È stata fissata per il prossimo 9 ottobre 2023 alle ore 9:30 la data dell’udienza per il processo di appello contro Pietro Morreale, già condannato all’ergastolo per l’omicidio della giovane Roberta Siragusa avvenuto la notte tra il 23 e il 24 gennaio 2020. L’avvocato di Morreale chiede la libertà per il suo assistito appellandosi all’udienza della Corte di Assise di Palermo sezione II.
L’avvoocato di Morreale aveva già chiesto la scarcerazione del suo assistito, ma la richiesta era stata rigettata. 

L’omicio della diciassettenne Roberta Siragusa sconvolse la comunità di Caccamo e l’Italia intera per l’atrocità con il quale fu commesso. 
L’ennesimo atroce femminicidio figlio di una società prettamente patriarcale nella quale la donna viene vista come una proprietà e non come un essere a sè, libera delle proprie scelte. 
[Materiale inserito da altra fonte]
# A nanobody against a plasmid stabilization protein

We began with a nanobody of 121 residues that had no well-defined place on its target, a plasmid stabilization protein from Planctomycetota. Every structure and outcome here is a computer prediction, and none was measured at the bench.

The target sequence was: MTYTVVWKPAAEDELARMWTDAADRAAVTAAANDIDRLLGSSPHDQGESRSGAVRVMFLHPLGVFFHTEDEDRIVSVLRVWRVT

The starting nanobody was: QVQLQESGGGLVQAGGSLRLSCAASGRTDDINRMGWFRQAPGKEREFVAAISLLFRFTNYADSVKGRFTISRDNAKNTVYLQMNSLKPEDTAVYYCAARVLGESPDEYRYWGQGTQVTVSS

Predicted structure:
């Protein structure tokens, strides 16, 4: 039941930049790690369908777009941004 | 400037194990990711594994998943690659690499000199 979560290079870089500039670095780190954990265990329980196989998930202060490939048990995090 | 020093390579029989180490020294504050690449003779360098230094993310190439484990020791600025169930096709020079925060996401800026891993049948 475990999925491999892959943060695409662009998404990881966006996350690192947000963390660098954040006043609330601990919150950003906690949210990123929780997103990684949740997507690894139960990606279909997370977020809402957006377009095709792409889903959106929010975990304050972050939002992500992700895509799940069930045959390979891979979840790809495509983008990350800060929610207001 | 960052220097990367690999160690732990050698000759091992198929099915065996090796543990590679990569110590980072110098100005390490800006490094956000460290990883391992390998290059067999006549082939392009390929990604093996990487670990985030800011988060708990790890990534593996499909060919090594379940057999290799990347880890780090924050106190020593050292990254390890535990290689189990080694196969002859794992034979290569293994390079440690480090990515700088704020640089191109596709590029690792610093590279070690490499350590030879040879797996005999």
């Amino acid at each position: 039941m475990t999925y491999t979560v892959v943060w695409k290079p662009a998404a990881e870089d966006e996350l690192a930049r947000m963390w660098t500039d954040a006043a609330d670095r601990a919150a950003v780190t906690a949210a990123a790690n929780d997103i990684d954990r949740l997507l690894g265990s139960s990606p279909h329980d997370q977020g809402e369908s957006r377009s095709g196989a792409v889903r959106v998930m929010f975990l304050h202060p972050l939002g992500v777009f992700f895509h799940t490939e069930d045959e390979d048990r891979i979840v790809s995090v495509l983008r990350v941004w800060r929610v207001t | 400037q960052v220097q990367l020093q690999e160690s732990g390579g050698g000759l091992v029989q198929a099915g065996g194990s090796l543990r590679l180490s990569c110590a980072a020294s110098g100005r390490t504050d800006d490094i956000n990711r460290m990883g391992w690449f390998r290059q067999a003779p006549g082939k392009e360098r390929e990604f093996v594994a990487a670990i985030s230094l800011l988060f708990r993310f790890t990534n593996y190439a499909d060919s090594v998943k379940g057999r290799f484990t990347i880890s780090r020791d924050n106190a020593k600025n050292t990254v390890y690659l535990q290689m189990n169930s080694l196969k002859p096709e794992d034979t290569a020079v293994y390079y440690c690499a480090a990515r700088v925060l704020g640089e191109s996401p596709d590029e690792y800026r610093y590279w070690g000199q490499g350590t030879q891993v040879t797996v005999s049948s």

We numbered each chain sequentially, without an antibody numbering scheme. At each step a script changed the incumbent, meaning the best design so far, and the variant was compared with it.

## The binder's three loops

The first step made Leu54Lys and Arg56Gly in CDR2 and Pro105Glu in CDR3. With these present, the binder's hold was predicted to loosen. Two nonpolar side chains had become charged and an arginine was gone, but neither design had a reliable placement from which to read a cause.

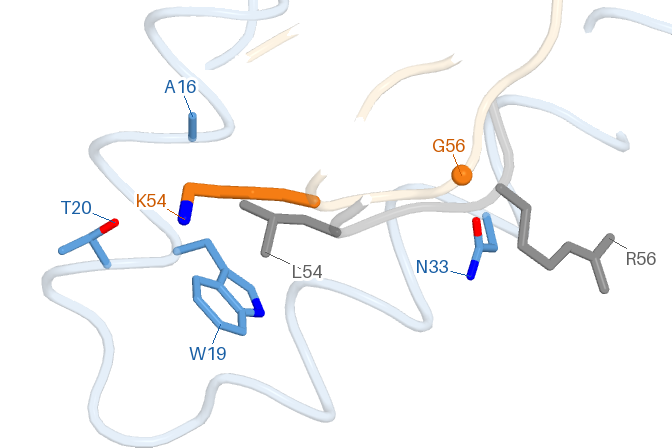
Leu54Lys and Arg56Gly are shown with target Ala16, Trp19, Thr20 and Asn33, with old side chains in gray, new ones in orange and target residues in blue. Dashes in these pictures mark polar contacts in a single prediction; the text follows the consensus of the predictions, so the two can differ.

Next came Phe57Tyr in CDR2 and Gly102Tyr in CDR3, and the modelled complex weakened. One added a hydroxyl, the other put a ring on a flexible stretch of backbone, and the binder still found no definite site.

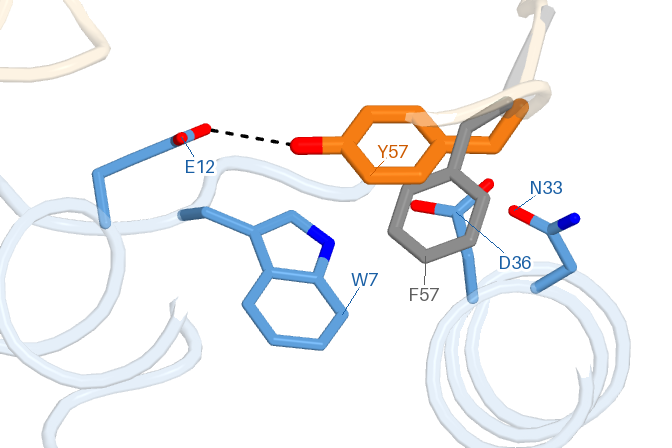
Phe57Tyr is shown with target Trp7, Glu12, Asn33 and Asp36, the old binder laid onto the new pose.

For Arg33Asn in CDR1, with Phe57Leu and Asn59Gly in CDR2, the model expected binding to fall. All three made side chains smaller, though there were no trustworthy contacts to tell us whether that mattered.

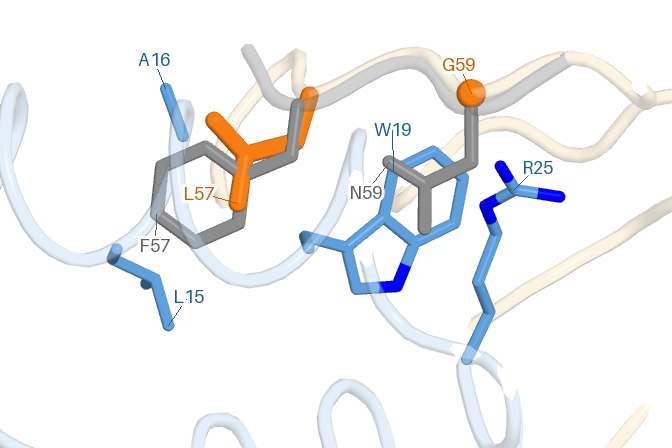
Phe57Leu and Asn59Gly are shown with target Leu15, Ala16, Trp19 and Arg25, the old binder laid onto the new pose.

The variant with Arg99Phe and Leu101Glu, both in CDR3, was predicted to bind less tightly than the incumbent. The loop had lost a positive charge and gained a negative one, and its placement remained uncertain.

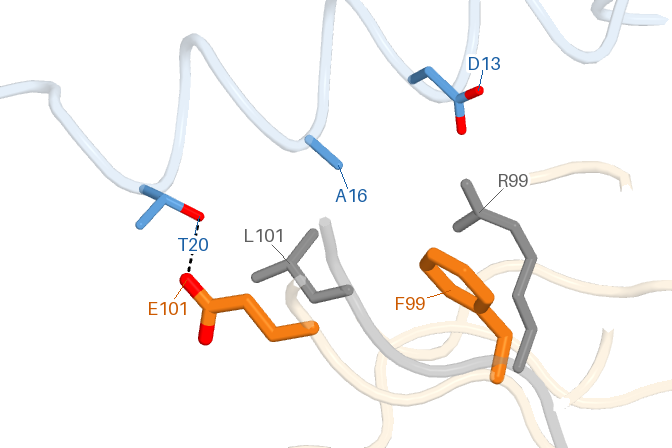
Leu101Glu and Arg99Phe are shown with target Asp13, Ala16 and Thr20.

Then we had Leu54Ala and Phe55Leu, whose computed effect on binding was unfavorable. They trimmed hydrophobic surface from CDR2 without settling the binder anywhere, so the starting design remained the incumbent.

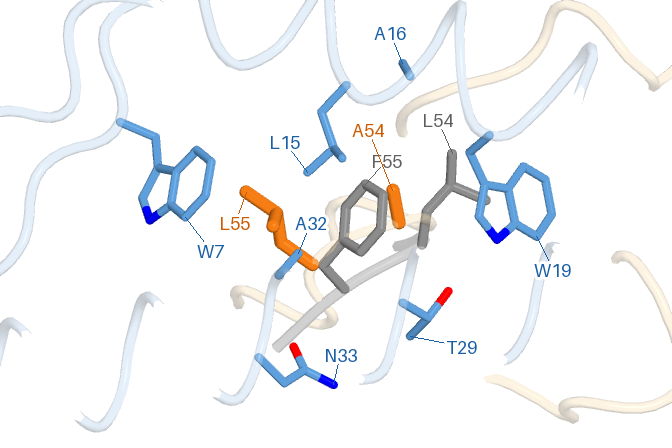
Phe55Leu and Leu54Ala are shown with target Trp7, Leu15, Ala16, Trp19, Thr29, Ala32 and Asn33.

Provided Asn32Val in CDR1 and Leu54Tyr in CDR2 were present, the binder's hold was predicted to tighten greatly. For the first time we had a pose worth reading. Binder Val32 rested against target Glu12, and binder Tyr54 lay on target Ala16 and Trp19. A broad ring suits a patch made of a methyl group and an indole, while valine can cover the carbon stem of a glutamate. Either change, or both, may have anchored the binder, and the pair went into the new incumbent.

La morte di Roberta fu un’agonia, la diciassettenne morì per asfissia dal fumo scatenato dalle fiamme che propagavano sul suo corpo, mentre era ancora viva,  come a volerne cancellare l’esistenza.
L’imputato ha sempre sostenuto la tesi che la giovane si sia data fuoco da sola. A chiarire la vera dinamica è stato il referto dell’autopsia svolta sul corpo della ragazza, che avrebbe perso i sensi dopo essere stata colpita con violenza al capo, poi il fumo l’avrebbe soffocata.
Successivamente l’assassino avrebbe provato a disfarsi del corpo abbandonandolo in un dirupo alle pendici del monte San Calogero. 

La famiglia Siragusa sin dalla prima udienza si è costituita parte civile.